_Your task_. Give back each entry exactly as written, apart from the pictures.

== Data ==

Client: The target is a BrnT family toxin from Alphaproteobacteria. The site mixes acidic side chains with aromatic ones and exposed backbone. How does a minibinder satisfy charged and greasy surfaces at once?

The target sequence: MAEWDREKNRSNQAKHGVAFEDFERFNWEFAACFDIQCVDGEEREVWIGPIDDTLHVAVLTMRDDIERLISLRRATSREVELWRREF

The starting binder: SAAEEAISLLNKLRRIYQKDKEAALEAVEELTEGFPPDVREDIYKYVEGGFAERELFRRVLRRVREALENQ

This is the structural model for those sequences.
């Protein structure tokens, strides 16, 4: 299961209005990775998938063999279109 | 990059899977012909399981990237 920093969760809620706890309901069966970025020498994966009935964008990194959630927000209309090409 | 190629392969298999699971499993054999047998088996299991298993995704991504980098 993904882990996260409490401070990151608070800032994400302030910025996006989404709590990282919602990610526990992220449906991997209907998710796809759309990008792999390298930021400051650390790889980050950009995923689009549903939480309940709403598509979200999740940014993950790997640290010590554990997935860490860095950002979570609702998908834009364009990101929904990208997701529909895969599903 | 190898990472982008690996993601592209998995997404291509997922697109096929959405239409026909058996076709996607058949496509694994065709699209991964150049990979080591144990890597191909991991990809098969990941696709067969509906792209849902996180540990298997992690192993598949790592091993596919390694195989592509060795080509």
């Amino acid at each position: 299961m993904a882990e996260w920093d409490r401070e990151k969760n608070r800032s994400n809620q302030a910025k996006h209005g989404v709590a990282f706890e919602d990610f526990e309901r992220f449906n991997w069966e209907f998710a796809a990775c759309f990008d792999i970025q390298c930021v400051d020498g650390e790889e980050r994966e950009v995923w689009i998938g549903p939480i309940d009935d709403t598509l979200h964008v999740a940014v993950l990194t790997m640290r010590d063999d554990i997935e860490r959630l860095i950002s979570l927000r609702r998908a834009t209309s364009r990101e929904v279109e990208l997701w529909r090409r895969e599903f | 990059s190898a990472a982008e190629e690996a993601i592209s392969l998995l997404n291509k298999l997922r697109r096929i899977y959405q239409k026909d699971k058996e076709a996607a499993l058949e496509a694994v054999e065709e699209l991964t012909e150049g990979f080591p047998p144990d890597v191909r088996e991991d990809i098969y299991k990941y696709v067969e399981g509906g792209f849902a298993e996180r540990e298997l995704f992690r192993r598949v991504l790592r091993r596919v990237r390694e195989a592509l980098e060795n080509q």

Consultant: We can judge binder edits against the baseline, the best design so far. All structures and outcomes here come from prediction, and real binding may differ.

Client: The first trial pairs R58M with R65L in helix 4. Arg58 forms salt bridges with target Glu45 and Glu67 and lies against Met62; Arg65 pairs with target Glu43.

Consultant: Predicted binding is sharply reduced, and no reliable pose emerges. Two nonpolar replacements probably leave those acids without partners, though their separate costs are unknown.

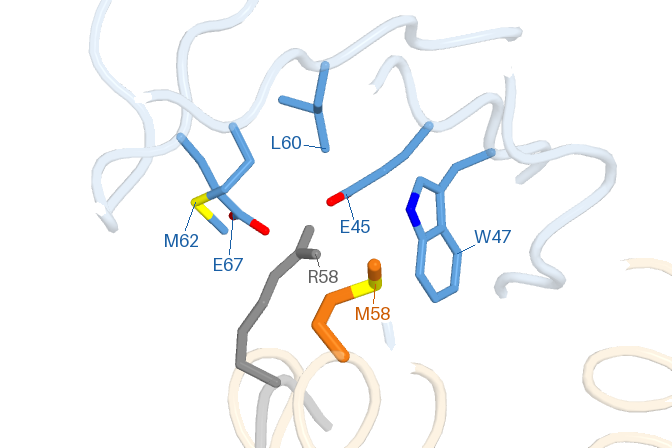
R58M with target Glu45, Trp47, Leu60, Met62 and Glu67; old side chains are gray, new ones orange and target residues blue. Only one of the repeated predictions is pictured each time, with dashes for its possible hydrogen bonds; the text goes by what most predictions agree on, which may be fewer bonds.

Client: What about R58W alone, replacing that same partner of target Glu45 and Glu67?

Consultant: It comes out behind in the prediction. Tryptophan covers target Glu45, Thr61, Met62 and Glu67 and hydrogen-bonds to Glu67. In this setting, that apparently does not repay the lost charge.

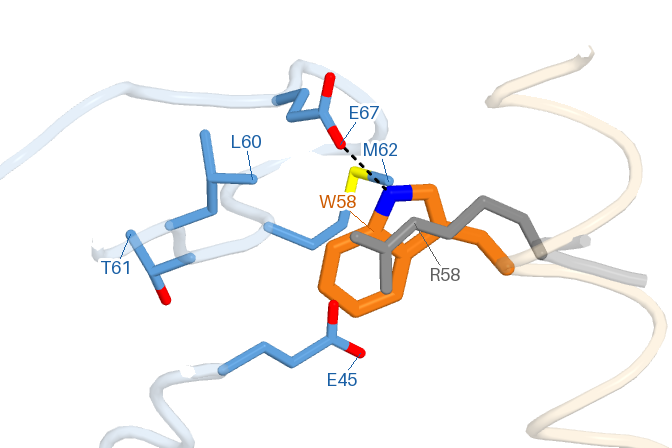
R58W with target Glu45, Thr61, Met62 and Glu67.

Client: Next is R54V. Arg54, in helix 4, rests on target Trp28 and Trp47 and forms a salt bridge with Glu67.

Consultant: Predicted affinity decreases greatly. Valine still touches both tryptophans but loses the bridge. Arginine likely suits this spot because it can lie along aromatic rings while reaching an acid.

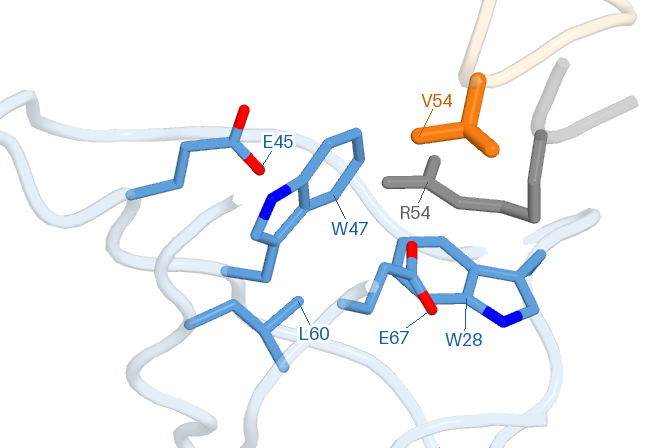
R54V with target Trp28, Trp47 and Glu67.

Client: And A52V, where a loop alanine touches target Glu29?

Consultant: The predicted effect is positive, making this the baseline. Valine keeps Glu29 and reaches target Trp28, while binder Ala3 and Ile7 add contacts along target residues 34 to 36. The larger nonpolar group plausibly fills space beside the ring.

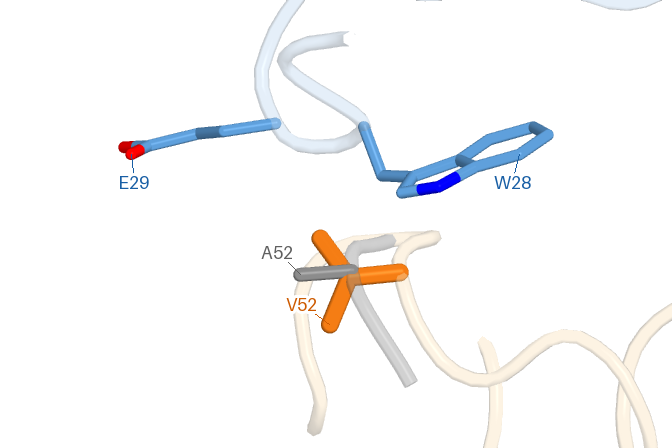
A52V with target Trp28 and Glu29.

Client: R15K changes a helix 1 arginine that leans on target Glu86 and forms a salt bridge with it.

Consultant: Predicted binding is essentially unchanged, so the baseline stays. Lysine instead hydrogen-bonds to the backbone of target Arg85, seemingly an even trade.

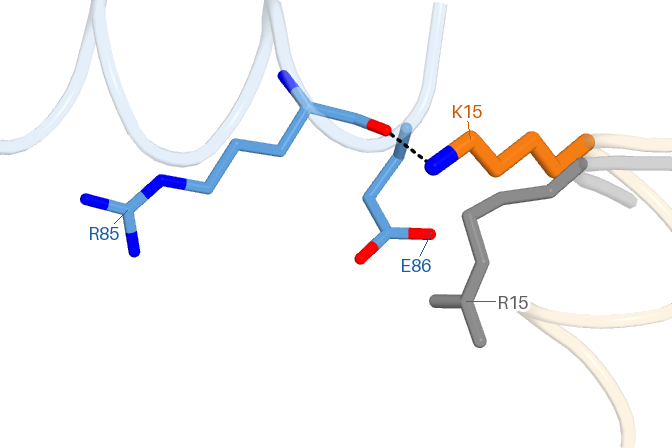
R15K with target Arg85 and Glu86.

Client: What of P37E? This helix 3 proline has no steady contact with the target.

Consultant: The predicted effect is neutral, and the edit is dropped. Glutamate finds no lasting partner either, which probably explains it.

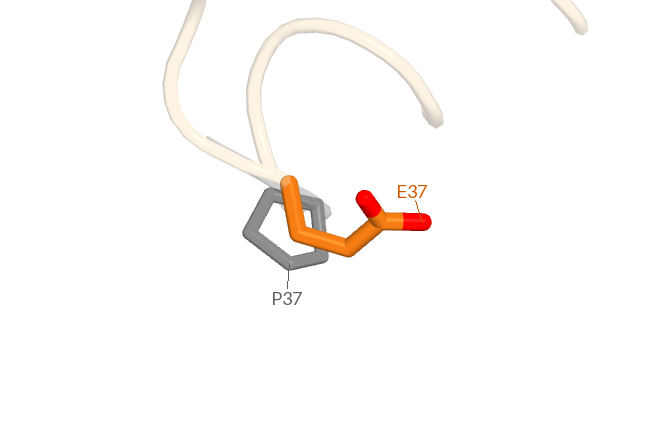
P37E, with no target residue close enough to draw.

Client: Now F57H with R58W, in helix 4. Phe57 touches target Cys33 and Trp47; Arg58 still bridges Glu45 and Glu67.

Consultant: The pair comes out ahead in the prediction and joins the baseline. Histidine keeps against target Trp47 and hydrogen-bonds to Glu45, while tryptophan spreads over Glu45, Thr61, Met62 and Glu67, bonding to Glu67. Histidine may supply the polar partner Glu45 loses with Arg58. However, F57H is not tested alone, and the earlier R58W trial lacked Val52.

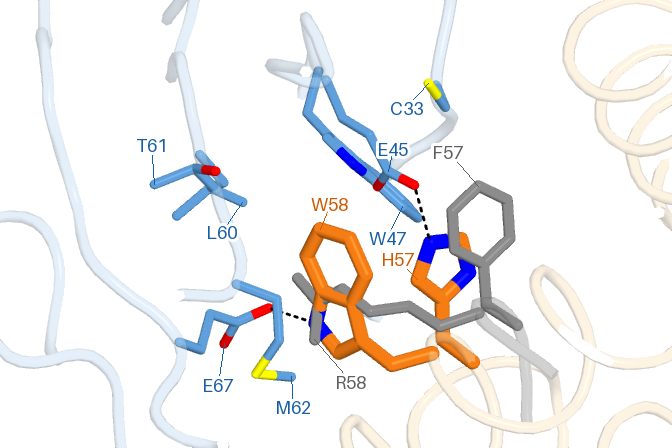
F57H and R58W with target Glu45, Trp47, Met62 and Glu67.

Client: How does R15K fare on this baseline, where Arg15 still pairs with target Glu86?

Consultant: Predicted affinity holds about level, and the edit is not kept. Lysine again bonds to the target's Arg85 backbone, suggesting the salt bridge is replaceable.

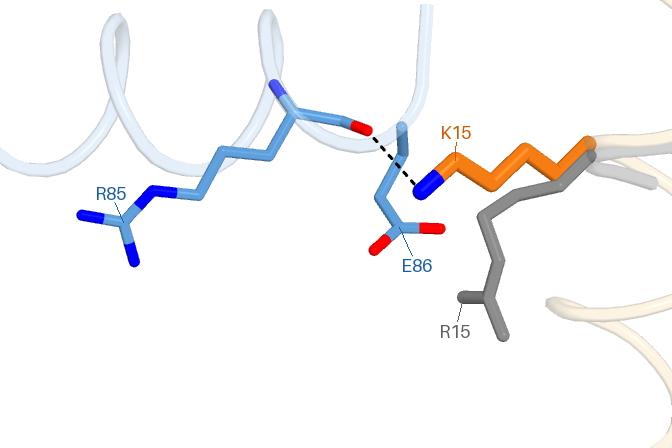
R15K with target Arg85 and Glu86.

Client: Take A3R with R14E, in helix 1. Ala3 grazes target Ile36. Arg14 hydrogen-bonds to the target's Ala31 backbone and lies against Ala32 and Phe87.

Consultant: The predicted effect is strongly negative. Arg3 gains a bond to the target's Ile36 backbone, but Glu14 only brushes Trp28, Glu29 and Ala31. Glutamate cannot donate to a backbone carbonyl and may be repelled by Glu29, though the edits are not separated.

===

_Completed task_.
Client: The target is a BrnT family toxin from Alphaproteobacteria. The site mixes acidic side chains with aromatic ones and exposed backbone. How does a minibinder satisfy charged and greasy surfaces at once?

The target sequence: MAEWDREKNRSNQAKHGVAFEDFERFNWEFAACFDIQCVDGEEREVWIGPIDDTLHVAVLTMRDDIERLISLRRATSREVELWRREF

The starting binder: SAAEEAISLLNKLRRIYQKDKEAALEAVEELTEGFPPDVREDIYKYVEGGFAERELFRRVLRRVREALENQ

This is the structural model for those sequences.
């Protein structure tokens, strides 16, 4: 299961209005990775998938063999279109 | 990059899977012909399981990237 920093969760809620706890309901069966970025020498994966009935964008990194959630927000209309090409 | 190629392969298999699971499993054999047998088996299991298993995704991504980098 993904882990996260409490401070990151608070800032994400302030910025996006989404709590990282919602990610526990992220449906991997209907998710796809759309990008792999390298930021400051650390790889980050950009995923689009549903939480309940709403598509979200999740940014993950790997640290010590554990997935860490860095950002979570609702998908834009364009990101929904990208997701529909895969599903 | 190898990472982008690996993601592209998995997404291509997922697109096929959405239409026909058996076709996607058949496509694994065709699209991964150049990979080591144990890597191909991991990809098969990941696709067969509906792209849902996180540990298997992690192993598949790592091993596919390694195989592509060795080509």
């Amino acid at each position: 299961m993904a882990e996260w920093d409490r401070e990151k969760n608070r800032s994400n809620q302030a910025k996006h209005g989404v709590a990282f706890e919602d990610f526990e309901r992220f449906n991997w069966e209907f998710a796809a990775c759309f990008d792999i970025q390298c930021v400051d020498g650390e790889e980050r994966e950009v995923w689009i998938g549903p939480i309940d009935d709403t598509l979200h964008v999740a940014v993950l990194t790997m640290r010590d063999d554990i997935e860490r959630l860095i950002s979570l927000r609702r998908a834009t209309s364009r990101e929904v279109e990208l997701w529909r090409r895969e599903f | 990059s190898a990472a982008e190629e690996a993601i592209s392969l998995l997404n291509k298999l997922r697109r096929i899977y959405q239409k026909d699971k058996e076709a996607a499993l058949e496509a694994v054999e065709e699209l991964t012909e150049g990979f080591p047998p144990d890597v191909r088996e991991d990809i098969y299991k990941y696709v067969e399981g509906g792209f849902a298993e996180r540990e298997l995704f992690r192993r598949v991504l790592r091993r596919v990237r390694e195989a592509l980098e060795n080509q």

Consultant: We can judge binder edits against the baseline, the best design so far. All structures and outcomes here come from prediction, and real binding may differ.

Client: The first trial pairs R58M with R65L in helix 4. Arg58 forms salt bridges with target Glu45 and Glu67 and lies against Met62; Arg65 pairs with target Glu43.

Consultant: Predicted binding is sharply reduced, and no reliable pose emerges. Two nonpolar replacements probably leave those acids without partners, though their separate costs are unknown.

R58M with target Glu45, Trp47, Leu60, Met62 and Glu67; old side chains are gray, new ones orange and target residues blue. Only one of the repeated predictions is pictured each time, with dashes for its possible hydrogen bonds; the text goes by what most predictions agree on, which may be fewer bonds.

Client: What about R58W alone, replacing that same partner of target Glu45 and Glu67?

Consultant: It comes out behind in the prediction. Tryptophan covers target Glu45, Thr61, Met62 and Glu67 and hydrogen-bonds to Glu67. In this setting, that apparently does not repay the lost charge.

R58W with target Glu45, Thr61, Met62 and Glu67.

Client: Next is R54V. Arg54, in helix 4, rests on target Trp28 and Trp47 and forms a salt bridge with Glu67.

Consultant: Predicted affinity decreases greatly. Valine still touches both tryptophans but loses the bridge. Arginine likely suits this spot because it can lie along aromatic rings while reaching an acid.

R54V with target Trp28, Trp47 and Glu67.

Client: And A52V, where a loop alanine touches target Glu29?

Consultant: The predicted effect is positive, making this the baseline. Valine keeps Glu29 and reaches target Trp28, while binder Ala3 and Ile7 add contacts along target residues 34 to 36. The larger nonpolar group plausibly fills space beside the ring.

A52V with target Trp28 and Glu29.

Client: R15K changes a helix 1 arginine that leans on target Glu86 and forms a salt bridge with it.

Consultant: Predicted binding is essentially unchanged, so the baseline stays. Lysine instead hydrogen-bonds to the backbone of target Arg85, seemingly an even trade.

R15K with target Arg85 and Glu86.

Client: What of P37E? This helix 3 proline has no steady contact with the target.

Consultant: The predicted effect is neutral, and the edit is dropped. Glutamate finds no lasting partner either, which probably explains it.

P37E, with no target residue close enough to draw.

Client: Now F57H with R58W, in helix 4. Phe57 touches target Cys33 and Trp47; Arg58 still bridges Glu45 and Glu67.

Consultant: The pair comes out ahead in the prediction and joins the baseline. Histidine keeps against target Trp47 and hydrogen-bonds to Glu45, while tryptophan spreads over Glu45, Thr61, Met62 and Glu67, bonding to Glu67. Histidine may supply the polar partner Glu45 loses with Arg58. However, F57H is not tested alone, and the earlier R58W trial lacked Val52.

F57H and R58W with target Glu45, Trp47, Met62 and Glu67.

Client: How does R15K fare on this baseline, where Arg15 still pairs with target Glu86?

Consultant: Predicted affinity holds about level, and the edit is not kept. Lysine again bonds to the target's Arg85 backbone, suggesting the salt bridge is replaceable.

R15K with target Arg85 and Glu86.

Client: Take A3R with R14E, in helix 1. Ala3 grazes target Ile36. Arg14 hydrogen-bonds to the target's Ala31 backbone and lies against Ala32 and Phe87.

Consultant: The predicted effect is strongly negative. Arg3 gains a bond to the target's Ile36 backbone, but Glu14 only brushes Trp28, Glu29 and Ala31. Glutamate cannot donate to a backbone carbonyl and may be repelled by Glu29, though the edits are not separated.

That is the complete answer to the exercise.